___ Records shown ___
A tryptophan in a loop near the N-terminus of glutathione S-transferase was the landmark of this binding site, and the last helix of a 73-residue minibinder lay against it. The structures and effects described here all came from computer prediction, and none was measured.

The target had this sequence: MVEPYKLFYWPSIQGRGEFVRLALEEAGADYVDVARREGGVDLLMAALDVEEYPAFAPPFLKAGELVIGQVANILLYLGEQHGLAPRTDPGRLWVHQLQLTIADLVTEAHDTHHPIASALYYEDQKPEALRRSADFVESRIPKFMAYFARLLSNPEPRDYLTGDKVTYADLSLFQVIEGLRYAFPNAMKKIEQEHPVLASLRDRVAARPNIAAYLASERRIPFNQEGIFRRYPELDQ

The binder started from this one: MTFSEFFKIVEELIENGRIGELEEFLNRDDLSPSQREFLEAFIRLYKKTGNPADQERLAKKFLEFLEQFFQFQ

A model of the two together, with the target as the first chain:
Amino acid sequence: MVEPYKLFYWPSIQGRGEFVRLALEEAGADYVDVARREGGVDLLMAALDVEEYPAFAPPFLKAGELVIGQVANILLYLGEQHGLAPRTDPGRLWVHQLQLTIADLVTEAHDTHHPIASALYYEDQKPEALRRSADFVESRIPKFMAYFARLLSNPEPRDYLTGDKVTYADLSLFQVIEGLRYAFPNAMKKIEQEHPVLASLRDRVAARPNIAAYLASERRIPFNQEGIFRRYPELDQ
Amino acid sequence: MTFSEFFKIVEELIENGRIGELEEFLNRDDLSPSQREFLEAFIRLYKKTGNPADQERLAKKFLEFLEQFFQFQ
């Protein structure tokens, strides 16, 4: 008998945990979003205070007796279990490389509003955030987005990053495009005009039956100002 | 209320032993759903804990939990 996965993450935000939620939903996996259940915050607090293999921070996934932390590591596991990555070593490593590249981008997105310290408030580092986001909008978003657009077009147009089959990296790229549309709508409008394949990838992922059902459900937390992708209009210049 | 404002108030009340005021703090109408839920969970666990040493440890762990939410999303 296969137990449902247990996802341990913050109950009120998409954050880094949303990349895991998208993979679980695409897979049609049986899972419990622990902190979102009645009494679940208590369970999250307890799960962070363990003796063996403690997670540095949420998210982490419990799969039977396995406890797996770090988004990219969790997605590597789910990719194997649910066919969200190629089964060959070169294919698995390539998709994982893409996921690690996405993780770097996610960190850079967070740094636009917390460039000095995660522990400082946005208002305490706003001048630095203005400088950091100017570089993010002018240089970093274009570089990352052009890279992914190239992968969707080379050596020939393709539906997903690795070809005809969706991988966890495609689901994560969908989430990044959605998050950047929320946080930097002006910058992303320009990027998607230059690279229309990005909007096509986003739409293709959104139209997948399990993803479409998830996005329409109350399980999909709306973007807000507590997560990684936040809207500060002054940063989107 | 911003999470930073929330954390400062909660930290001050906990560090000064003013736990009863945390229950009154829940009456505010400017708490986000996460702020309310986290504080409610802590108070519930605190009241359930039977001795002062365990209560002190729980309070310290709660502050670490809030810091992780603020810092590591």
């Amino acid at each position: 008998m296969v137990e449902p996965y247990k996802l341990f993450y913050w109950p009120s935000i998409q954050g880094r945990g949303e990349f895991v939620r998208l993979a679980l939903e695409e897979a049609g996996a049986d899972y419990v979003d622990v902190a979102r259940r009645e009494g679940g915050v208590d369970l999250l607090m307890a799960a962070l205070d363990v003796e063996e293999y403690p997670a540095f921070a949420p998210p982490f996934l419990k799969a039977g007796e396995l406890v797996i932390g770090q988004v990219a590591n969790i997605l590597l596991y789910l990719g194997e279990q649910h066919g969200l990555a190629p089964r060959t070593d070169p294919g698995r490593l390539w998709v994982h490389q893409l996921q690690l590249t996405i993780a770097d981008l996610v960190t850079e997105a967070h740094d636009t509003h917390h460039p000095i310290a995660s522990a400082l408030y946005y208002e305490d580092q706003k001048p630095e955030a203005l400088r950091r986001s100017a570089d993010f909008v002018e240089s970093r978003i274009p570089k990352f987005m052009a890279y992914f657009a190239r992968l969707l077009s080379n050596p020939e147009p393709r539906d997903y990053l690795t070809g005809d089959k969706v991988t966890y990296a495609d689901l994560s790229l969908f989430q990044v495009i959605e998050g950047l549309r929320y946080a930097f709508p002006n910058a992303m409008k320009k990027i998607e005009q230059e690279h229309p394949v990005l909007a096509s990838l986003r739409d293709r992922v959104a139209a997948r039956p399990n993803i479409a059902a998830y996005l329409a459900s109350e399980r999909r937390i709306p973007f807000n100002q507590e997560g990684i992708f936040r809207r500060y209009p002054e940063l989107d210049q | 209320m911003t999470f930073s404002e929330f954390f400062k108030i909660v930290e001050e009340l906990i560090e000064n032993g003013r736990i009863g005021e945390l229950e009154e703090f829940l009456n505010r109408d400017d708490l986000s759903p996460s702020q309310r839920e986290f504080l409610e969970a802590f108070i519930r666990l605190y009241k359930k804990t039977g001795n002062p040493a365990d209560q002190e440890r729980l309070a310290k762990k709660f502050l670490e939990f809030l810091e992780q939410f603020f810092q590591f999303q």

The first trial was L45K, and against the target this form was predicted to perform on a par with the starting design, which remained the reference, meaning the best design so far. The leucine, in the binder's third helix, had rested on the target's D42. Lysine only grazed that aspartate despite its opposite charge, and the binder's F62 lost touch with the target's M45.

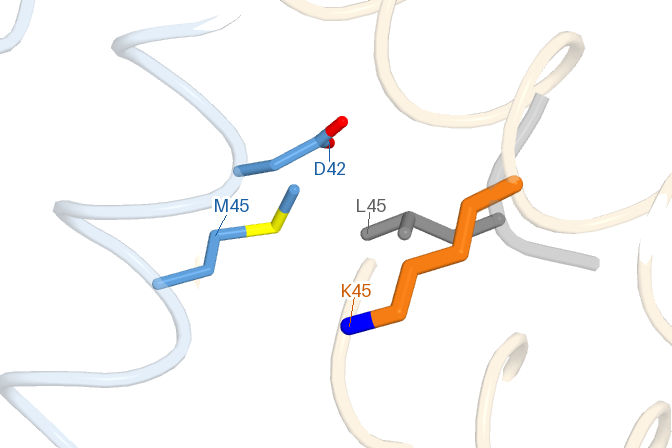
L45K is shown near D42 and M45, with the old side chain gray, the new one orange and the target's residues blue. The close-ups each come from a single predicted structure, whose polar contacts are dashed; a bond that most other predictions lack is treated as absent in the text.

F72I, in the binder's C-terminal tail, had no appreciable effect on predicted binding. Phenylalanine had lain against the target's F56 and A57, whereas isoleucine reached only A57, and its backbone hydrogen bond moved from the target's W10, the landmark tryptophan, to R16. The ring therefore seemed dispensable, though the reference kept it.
___
**Instructions for the task:**
Your job is to transcribe the entries above exactly; skip the pictures.

**Problem solution:**
A tryptophan in a loop near the N-terminus of glutathione S-transferase was the landmark of this binding site, and the last helix of a 73-residue minibinder lay against it. The structures and effects described here all came from computer prediction, and none was measured.

The target had this sequence: MVEPYKLFYWPSIQGRGEFVRLALEEAGADYVDVARREGGVDLLMAALDVEEYPAFAPPFLKAGELVIGQVANILLYLGEQHGLAPRTDPGRLWVHQLQLTIADLVTEAHDTHHPIASALYYEDQKPEALRRSADFVESRIPKFMAYFARLLSNPEPRDYLTGDKVTYADLSLFQVIEGLRYAFPNAMKKIEQEHPVLASLRDRVAARPNIAAYLASERRIPFNQEGIFRRYPELDQ

The binder started from this one: MTFSEFFKIVEELIENGRIGELEEFLNRDDLSPSQREFLEAFIRLYKKTGNPADQERLAKKFLEFLEQFFQFQ

A model of the two together, with the target as the first chain:
Amino acid sequence: MVEPYKLFYWPSIQGRGEFVRLALEEAGADYVDVARREGGVDLLMAALDVEEYPAFAPPFLKAGELVIGQVANILLYLGEQHGLAPRTDPGRLWVHQLQLTIADLVTEAHDTHHPIASALYYEDQKPEALRRSADFVESRIPKFMAYFARLLSNPEPRDYLTGDKVTYADLSLFQVIEGLRYAFPNAMKKIEQEHPVLASLRDRVAARPNIAAYLASERRIPFNQEGIFRRYPELDQ
Amino acid sequence: MTFSEFFKIVEELIENGRIGELEEFLNRDDLSPSQREFLEAFIRLYKKTGNPADQERLAKKFLEFLEQFFQFQ
């Protein structure tokens, strides 16, 4: 008998945990979003205070007796279990490389509003955030987005990053495009005009039956100002 | 209320032993759903804990939990 996965993450935000939620939903996996259940915050607090293999921070996934932390590591596991990555070593490593590249981008997105310290408030580092986001909008978003657009077009147009089959990296790229549309709508409008394949990838992922059902459900937390992708209009210049 | 404002108030009340005021703090109408839920969970666990040493440890762990939410999303 296969137990449902247990996802341990913050109950009120998409954050880094949303990349895991998208993979679980695409897979049609049986899972419990622990902190979102009645009494679940208590369970999250307890799960962070363990003796063996403690997670540095949420998210982490419990799969039977396995406890797996770090988004990219969790997605590597789910990719194997649910066919969200190629089964060959070169294919698995390539998709994982893409996921690690996405993780770097996610960190850079967070740094636009917390460039000095995660522990400082946005208002305490706003001048630095203005400088950091100017570089993010002018240089970093274009570089990352052009890279992914190239992968969707080379050596020939393709539906997903690795070809005809969706991988966890495609689901994560969908989430990044959605998050950047929320946080930097002006910058992303320009990027998607230059690279229309990005909007096509986003739409293709959104139209997948399990993803479409998830996005329409109350399980999909709306973007807000507590997560990684936040809207500060002054940063989107 | 911003999470930073929330954390400062909660930290001050906990560090000064003013736990009863945390229950009154829940009456505010400017708490986000996460702020309310986290504080409610802590108070519930605190009241359930039977001795002062365990209560002190729980309070310290709660502050670490809030810091992780603020810092590591």
């Amino acid at each position: 008998m296969v137990e449902p996965y247990k996802l341990f993450y913050w109950p009120s935000i998409q954050g880094r945990g949303e990349f895991v939620r998208l993979a679980l939903e695409e897979a049609g996996a049986d899972y419990v979003d622990v902190a979102r259940r009645e009494g679940g915050v208590d369970l999250l607090m307890a799960a962070l205070d363990v003796e063996e293999y403690p997670a540095f921070a949420p998210p982490f996934l419990k799969a039977g007796e396995l406890v797996i932390g770090q988004v990219a590591n969790i997605l590597l596991y789910l990719g194997e279990q649910h066919g969200l990555a190629p089964r060959t070593d070169p294919g698995r490593l390539w998709v994982h490389q893409l996921q690690l590249t996405i993780a770097d981008l996610v960190t850079e997105a967070h740094d636009t509003h917390h460039p000095i310290a995660s522990a400082l408030y946005y208002e305490d580092q706003k001048p630095e955030a203005l400088r950091r986001s100017a570089d993010f909008v002018e240089s970093r978003i274009p570089k990352f987005m052009a890279y992914f657009a190239r992968l969707l077009s080379n050596p020939e147009p393709r539906d997903y990053l690795t070809g005809d089959k969706v991988t966890y990296a495609d689901l994560s790229l969908f989430q990044v495009i959605e998050g950047l549309r929320y946080a930097f709508p002006n910058a992303m409008k320009k990027i998607e005009q230059e690279h229309p394949v990005l909007a096509s990838l986003r739409d293709r992922v959104a139209a997948r039956p399990n993803i479409a059902a998830y996005l329409a459900s109350e399980r999909r937390i709306p973007f807000n100002q507590e997560g990684i992708f936040r809207r500060y209009p002054e940063l989107d210049q | 209320m911003t999470f930073s404002e929330f954390f400062k108030i909660v930290e001050e009340l906990i560090e000064n032993g003013r736990i009863g005021e945390l229950e009154e703090f829940l009456n505010r109408d400017d708490l986000s759903p996460s702020q309310r839920e986290f504080l409610e969970a802590f108070i519930r666990l605190y009241k359930k804990t039977g001795n002062p040493a365990d209560q002190e440890r729980l309070a310290k762990k709660f502050l670490e939990f809030l810091e992780q939410f603020f810092q590591f999303q």

The first trial was L45K, and against the target this form was predicted to perform on a par with the starting design, which remained the reference, meaning the best design so far. The leucine, in the binder's third helix, had rested on the target's D42. Lysine only grazed that aspartate despite its opposite charge, and the binder's F62 lost touch with the target's M45.

L45K is shown near D42 and M45, with the old side chain gray, the new one orange and the target's residues blue. The close-ups each come from a single predicted structure, whose polar contacts are dashed; a bond that most other predictions lack is treated as absent in the text.

F72I, in the binder's C-terminal tail, had no appreciable effect on predicted binding. Phenylalanine had lain against the target's F56 and A57, whereas isoleucine reached only A57, and its backbone hydrogen bond moved from the target's W10, the landmark tryptophan, to R16. The ring therefore seemed dispensable, though the reference kept it.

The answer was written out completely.